I’ve installed a few new or rebuilt (in England) cranks into type 35 variants, and just that installation is incredibly tricky. There is a very small amount of space to play with when positioning the crank fore and aft in the crankcases, and there are several critical factors determining where it wants to live.
The conrods being centered in the bores, number one. There is some amount of end float on the crankpins for the rod to do a bit of self centering, but you must check that the top end of the rod has room fore and aft inside the piston. It isn’t uncommon to need to machine some material from between the piston pin bosses to make more clearance, Clarence.
The cam drive at the front of the motor is a pair of bevel gears, and there needs to be a certain amount of gear lash. Two new cranks that I’ve fitted needed the front section disassembled to reposition the gear, which isn’t terribly complicated, but time consuming.
One of the hard limits in positioning the crank is that the rods are fed by oil squirters that feed an annular groove in the web, with a drilling that centrifuges the oil to the rod bearing. The squirters are extremely close to contacting the crank!
To add complexity to the whole situation, the final position of the crank is determined by the rear bearing carrier on the tail section, which is integral with the flywheel. A nut at the rear end draws the bearing/housing/flywheel package up tight, onto a large taper off the back of the final crank web.
The flywheel is a substantial chunk of metal, but it is possible to fit it onto the taper with a light hand or a heavy hand, and each will put it to a different location . And as the new taper surfaces bed in over several trial fittings, it will seat farther on the taper each time.
So in the end, you have a precisely ground spacer ring in the rear housing that positions the crank fore and aft, and you have a front casting that needs to meet the bearing at the head of the crank with the right amount of squeeze. I’ve heard one expert say they like as much as .007” of preload squeeze, which seems a bit much for me, but the whole assembly grows as it gets to running temperature, and you need to guess how much more the aluminum crankcases will grow relative to the crankshaft itself.

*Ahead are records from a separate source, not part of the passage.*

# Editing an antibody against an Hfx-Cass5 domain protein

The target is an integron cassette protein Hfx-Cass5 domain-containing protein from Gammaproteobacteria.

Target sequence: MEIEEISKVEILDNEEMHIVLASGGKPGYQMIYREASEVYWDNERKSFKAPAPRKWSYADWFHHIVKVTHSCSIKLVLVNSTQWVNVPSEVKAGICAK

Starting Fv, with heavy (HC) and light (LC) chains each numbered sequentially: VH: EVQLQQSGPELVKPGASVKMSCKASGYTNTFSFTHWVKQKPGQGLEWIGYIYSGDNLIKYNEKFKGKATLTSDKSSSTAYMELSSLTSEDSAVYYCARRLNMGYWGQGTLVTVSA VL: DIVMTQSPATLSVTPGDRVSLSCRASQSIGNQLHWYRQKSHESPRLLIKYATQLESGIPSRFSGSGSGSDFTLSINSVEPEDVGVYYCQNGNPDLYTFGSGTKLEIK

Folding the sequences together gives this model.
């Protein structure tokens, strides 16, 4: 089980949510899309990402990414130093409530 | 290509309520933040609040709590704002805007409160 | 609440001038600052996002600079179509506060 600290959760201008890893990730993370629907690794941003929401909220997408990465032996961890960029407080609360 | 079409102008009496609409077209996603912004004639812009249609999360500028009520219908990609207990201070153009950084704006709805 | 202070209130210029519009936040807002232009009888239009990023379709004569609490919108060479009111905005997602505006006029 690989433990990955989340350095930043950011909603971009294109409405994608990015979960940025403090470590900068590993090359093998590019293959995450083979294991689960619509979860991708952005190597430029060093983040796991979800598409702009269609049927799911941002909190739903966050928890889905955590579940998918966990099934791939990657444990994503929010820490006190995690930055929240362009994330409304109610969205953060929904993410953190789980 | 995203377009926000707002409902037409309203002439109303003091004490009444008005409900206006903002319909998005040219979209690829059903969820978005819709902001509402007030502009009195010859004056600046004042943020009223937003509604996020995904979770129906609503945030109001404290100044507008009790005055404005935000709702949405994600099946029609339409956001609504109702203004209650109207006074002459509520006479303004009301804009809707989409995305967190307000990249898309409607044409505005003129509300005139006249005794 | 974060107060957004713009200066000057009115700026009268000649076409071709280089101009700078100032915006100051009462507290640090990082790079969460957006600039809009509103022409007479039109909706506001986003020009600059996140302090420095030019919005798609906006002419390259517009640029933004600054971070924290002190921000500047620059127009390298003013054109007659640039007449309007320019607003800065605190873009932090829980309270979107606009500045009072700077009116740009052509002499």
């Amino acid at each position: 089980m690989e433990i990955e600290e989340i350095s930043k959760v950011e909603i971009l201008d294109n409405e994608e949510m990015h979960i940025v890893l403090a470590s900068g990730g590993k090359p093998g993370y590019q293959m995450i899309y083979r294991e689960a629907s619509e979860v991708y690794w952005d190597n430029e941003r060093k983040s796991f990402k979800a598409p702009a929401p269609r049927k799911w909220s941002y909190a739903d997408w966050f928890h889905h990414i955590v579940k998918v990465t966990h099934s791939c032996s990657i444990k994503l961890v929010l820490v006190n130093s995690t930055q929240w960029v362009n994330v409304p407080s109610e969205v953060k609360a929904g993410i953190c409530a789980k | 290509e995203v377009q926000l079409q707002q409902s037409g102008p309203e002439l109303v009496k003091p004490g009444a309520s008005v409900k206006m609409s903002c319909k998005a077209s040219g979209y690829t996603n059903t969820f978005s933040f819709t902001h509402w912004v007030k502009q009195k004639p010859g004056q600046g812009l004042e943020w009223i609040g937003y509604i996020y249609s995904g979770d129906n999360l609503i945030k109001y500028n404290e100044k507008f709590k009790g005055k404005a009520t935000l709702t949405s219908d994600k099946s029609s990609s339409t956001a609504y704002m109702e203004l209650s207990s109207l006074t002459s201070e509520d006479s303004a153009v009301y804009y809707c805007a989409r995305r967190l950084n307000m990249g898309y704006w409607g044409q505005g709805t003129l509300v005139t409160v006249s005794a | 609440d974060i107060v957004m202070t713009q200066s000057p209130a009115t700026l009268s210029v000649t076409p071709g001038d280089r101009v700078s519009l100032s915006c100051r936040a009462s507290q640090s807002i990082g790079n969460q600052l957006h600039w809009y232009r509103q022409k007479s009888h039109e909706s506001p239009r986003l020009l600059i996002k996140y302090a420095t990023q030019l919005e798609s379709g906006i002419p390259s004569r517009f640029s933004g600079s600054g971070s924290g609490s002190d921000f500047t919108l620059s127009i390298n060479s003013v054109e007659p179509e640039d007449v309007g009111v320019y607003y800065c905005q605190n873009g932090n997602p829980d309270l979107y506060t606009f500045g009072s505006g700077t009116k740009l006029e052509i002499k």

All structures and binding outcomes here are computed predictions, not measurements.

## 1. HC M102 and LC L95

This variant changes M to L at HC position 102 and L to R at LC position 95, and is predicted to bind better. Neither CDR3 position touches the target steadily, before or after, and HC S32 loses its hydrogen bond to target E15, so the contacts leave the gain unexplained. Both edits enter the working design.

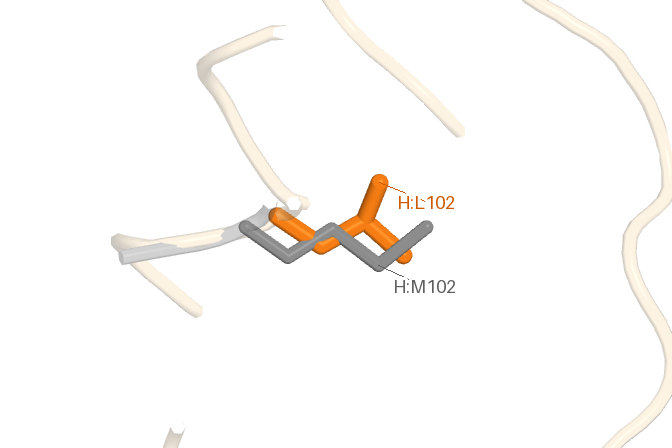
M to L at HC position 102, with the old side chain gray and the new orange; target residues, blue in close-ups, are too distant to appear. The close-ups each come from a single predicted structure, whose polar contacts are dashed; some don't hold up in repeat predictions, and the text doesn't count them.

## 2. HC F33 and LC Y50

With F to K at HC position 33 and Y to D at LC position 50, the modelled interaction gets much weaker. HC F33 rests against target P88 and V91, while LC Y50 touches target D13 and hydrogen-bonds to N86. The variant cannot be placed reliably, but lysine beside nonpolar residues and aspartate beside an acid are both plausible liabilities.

You certainly do not want the crank to be able to move around when fully hot, but by the same token, the last thing you want is to have the bearings squeezed too tightly… so pick a number plus or minus half a hairs’ breadth… Fun!
Each of the three huge double row ball bearings on the crank has some amount of end float, and the two intermediate roller bearings have no fore-aft restriction other than the crank webs that surround them. Once the crankshaft has been finally located fore and aft by the front and rear housings, the roller bearing housings need to be located, as they are clamped in place with bronze caps with a pin for radial and axial location.
The two roller bearing housings get disassembled so that the locating hole can be drilled, and then a thorough cleaning is required before final assembly can be contemplated.
This is really just part one of a long complicated process to put one of these motors together. Making sure the oil gets where it is supposed to go, and in the right amount, is the next most crucial goal. The oil pump, the galley pipe and all its nozzles aiming at the bearings and pistons… the cam drive and the gyrations required to get the cam timing on target (which also involves bicycle cotter pins)… it seems unending at times.
But I’m forever grateful that I fell into this career, fate or good fortune, no matter.